- **Extracted records**:
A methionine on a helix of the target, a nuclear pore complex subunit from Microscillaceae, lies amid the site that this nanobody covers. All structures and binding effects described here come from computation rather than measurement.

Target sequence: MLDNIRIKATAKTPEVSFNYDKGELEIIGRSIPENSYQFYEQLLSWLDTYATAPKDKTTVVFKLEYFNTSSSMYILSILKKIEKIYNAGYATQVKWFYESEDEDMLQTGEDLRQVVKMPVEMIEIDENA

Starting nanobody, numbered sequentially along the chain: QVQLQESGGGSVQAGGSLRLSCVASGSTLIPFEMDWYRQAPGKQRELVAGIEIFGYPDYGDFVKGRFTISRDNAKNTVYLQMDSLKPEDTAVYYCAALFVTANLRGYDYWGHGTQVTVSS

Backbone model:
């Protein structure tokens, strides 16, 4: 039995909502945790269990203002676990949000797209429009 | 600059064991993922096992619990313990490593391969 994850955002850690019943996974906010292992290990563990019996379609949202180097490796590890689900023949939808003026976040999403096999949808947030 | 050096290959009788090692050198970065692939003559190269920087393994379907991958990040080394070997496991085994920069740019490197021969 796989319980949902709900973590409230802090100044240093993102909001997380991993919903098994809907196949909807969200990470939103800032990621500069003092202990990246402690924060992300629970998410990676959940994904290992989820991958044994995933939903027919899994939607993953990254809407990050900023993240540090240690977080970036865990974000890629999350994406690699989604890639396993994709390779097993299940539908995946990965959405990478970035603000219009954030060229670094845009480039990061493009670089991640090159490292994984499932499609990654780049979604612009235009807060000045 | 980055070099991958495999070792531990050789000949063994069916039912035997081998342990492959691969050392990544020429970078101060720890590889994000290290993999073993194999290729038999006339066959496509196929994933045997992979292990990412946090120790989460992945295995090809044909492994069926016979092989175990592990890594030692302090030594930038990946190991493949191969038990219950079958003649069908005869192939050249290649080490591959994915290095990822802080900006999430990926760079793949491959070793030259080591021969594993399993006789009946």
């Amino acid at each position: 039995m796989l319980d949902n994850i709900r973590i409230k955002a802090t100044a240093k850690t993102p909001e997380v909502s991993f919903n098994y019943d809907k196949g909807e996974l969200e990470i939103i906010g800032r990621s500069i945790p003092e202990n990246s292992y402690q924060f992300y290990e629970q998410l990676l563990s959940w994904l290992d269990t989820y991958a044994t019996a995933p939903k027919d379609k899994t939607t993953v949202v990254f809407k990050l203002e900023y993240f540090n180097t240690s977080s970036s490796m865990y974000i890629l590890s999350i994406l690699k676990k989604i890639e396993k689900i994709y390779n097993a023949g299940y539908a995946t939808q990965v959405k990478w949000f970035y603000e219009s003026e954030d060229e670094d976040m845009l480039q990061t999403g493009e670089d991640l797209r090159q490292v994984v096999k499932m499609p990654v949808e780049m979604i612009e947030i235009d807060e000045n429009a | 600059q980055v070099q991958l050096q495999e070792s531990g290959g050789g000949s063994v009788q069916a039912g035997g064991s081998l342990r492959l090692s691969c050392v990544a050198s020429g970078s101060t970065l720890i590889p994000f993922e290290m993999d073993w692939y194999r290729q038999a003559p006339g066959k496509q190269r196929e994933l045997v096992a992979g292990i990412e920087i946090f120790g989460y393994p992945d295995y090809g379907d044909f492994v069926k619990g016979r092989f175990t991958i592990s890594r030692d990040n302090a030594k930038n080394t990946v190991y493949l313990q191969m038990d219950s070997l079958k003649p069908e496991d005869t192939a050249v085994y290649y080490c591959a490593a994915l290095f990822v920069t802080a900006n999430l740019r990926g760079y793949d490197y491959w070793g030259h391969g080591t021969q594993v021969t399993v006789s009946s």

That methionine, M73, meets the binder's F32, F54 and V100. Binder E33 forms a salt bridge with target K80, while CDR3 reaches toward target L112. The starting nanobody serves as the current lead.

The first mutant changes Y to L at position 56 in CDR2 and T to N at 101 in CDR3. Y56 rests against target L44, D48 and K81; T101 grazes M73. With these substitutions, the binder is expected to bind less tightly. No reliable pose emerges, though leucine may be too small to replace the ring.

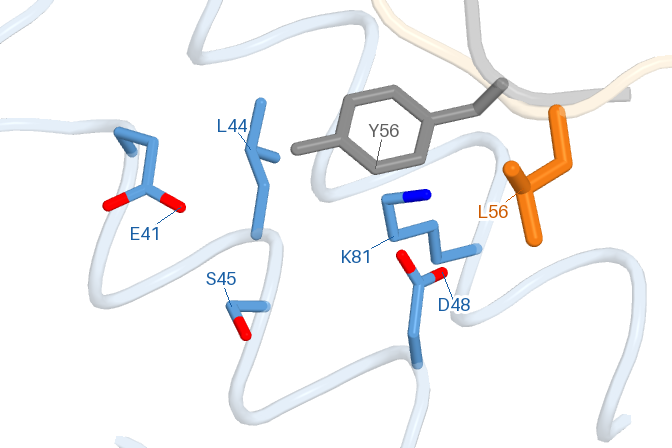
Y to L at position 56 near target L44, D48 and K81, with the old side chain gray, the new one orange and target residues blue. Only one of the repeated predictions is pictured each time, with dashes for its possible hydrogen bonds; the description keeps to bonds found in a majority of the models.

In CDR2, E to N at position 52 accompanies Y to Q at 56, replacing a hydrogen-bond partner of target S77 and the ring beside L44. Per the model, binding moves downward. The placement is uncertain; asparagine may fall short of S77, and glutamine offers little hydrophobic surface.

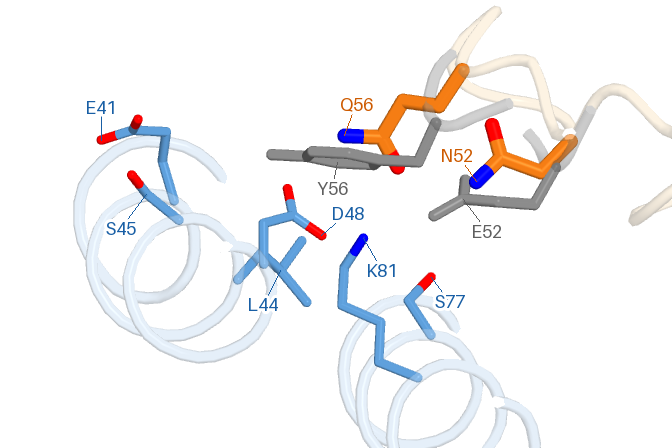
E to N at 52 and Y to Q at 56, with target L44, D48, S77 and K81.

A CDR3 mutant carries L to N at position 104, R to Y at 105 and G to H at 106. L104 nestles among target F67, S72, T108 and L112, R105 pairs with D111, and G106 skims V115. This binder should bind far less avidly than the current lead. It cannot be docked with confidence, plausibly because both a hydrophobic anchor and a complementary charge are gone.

- **EXERCISE BRIEF**: Write down only the closing run of lines: the one containing "E to N at 52" and every line after it to the end of the entries, exactly.

- **ANSWER BELOW**:
E to N at 52 and Y to Q at 56, with target L44, D48, S77 and K81.

A CDR3 mutant carries L to N at position 104, R to Y at 105 and G to H at 106. L104 nestles among target F67, S72, T108 and L112, R105 pairs with D111, and G106 skims V115. This binder should bind far less avidly than the current lead. It cannot be docked with confidence, plausibly because both a hydrophobic anchor and a complementary charge are gone.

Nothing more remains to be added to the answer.